Lib Dem chief executive champions party's social media efforts
LONDON - The Liberal Democrats' use of social media has put them in an 'Oscar Wilde' world, according to their chief executive Chris Fox.
Chris Fox: Lib Dems' 'soft sell' approach with social media
Speaking yesterday about his party's experience with social media at an event organised by media monitoring service Echo Sonar, Fox commented that parties should be relaxed about the medium.
Taking the view that a political party can state its message, but not control where it goes once it is public, Fox said: "Philosophically, once you relax about that you're in an Oscar Wilde world, because people are talking about you.
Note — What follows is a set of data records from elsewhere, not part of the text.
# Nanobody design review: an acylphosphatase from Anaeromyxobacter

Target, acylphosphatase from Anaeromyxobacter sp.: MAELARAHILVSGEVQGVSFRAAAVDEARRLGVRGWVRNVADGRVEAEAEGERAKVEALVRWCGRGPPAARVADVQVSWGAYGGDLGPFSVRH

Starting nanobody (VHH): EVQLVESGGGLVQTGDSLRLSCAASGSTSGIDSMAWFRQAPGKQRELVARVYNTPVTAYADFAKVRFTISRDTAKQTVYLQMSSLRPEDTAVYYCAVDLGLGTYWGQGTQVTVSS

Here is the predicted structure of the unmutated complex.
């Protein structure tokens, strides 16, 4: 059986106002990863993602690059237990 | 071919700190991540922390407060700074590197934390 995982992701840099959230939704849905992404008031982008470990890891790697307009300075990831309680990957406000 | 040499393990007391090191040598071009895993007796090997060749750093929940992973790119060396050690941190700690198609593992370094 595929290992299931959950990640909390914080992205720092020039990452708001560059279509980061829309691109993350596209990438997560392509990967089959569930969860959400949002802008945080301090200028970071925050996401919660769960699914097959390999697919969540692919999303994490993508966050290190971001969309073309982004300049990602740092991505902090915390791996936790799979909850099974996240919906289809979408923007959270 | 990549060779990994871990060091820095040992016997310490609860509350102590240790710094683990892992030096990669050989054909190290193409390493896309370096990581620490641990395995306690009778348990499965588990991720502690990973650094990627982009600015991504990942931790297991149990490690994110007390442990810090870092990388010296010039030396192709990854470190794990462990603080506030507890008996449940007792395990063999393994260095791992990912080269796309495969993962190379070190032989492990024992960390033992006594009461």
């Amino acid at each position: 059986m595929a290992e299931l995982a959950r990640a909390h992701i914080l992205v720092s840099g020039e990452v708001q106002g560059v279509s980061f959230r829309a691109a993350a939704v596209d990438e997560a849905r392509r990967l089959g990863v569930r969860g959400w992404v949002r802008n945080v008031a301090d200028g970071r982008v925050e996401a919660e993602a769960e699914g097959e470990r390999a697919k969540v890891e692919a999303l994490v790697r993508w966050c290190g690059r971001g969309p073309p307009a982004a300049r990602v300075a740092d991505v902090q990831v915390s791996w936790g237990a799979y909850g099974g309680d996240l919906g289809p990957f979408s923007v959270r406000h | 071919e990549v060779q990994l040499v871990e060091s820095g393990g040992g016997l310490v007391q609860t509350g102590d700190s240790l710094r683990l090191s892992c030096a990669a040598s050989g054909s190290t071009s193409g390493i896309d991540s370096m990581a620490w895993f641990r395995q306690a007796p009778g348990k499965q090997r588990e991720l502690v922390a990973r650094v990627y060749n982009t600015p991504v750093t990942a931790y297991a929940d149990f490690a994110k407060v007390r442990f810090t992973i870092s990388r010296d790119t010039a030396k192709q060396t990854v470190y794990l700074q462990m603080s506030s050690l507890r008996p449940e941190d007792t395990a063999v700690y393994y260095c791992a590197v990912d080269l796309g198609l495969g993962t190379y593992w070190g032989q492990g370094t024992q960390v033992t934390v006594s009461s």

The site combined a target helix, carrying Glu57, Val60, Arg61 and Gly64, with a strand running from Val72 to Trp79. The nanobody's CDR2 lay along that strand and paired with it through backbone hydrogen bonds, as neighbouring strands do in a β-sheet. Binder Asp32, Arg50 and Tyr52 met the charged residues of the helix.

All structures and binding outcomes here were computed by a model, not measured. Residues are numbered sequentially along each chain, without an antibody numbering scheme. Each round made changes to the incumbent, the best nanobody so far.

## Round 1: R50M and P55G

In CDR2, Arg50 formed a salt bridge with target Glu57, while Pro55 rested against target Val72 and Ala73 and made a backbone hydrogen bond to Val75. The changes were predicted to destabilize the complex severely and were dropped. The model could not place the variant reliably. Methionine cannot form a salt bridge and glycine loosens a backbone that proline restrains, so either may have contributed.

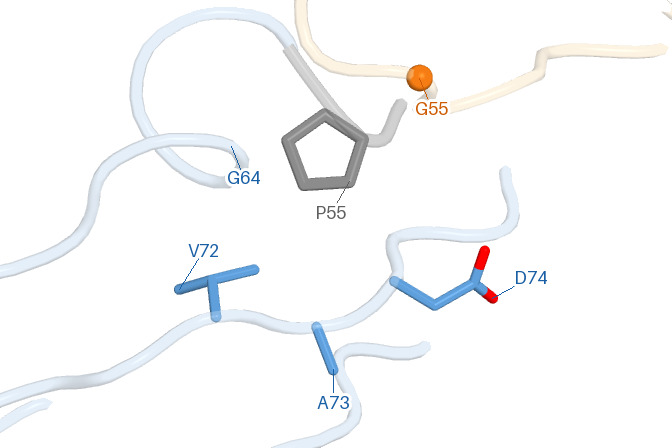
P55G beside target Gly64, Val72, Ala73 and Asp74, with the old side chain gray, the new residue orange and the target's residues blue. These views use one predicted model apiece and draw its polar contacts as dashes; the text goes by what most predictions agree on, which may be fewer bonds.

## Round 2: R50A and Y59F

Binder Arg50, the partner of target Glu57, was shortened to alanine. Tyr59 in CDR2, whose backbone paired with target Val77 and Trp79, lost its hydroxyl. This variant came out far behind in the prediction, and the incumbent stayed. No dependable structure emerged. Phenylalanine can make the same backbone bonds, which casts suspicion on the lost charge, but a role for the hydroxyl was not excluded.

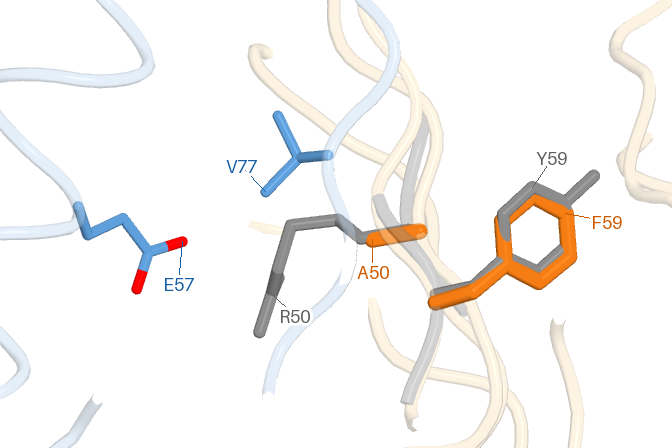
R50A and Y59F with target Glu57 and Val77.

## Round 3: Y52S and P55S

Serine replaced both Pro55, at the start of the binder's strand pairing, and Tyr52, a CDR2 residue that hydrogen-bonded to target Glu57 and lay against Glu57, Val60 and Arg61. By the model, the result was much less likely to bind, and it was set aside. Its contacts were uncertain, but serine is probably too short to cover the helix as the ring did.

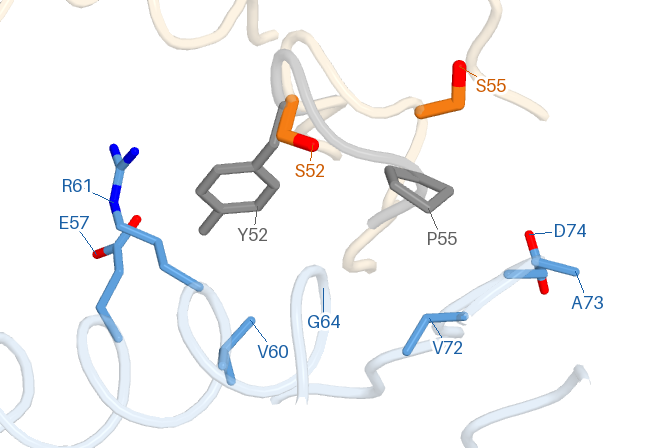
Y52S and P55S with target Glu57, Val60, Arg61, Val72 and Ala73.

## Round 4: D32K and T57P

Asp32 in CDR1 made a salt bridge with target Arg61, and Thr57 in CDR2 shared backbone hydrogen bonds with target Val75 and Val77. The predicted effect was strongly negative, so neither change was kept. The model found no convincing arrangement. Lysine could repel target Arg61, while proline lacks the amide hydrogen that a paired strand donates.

What's worse than people talking about you is people not talking about you."
He referred to the #NickCleggsFault hashtag which trended globally on Twitter, a satirical reaction to media coverage of the Liberal Democrat leader. The trend started when someone hit their toe, claiming it was Nick Clegg's fault. When others picked up on the joke, it continued to spiral as other Twitter users added their own twist on the joke.
"The public sourcing and other phenomena are things beyond our control, and if we did try and create them, they wouldn't exist," Fox said.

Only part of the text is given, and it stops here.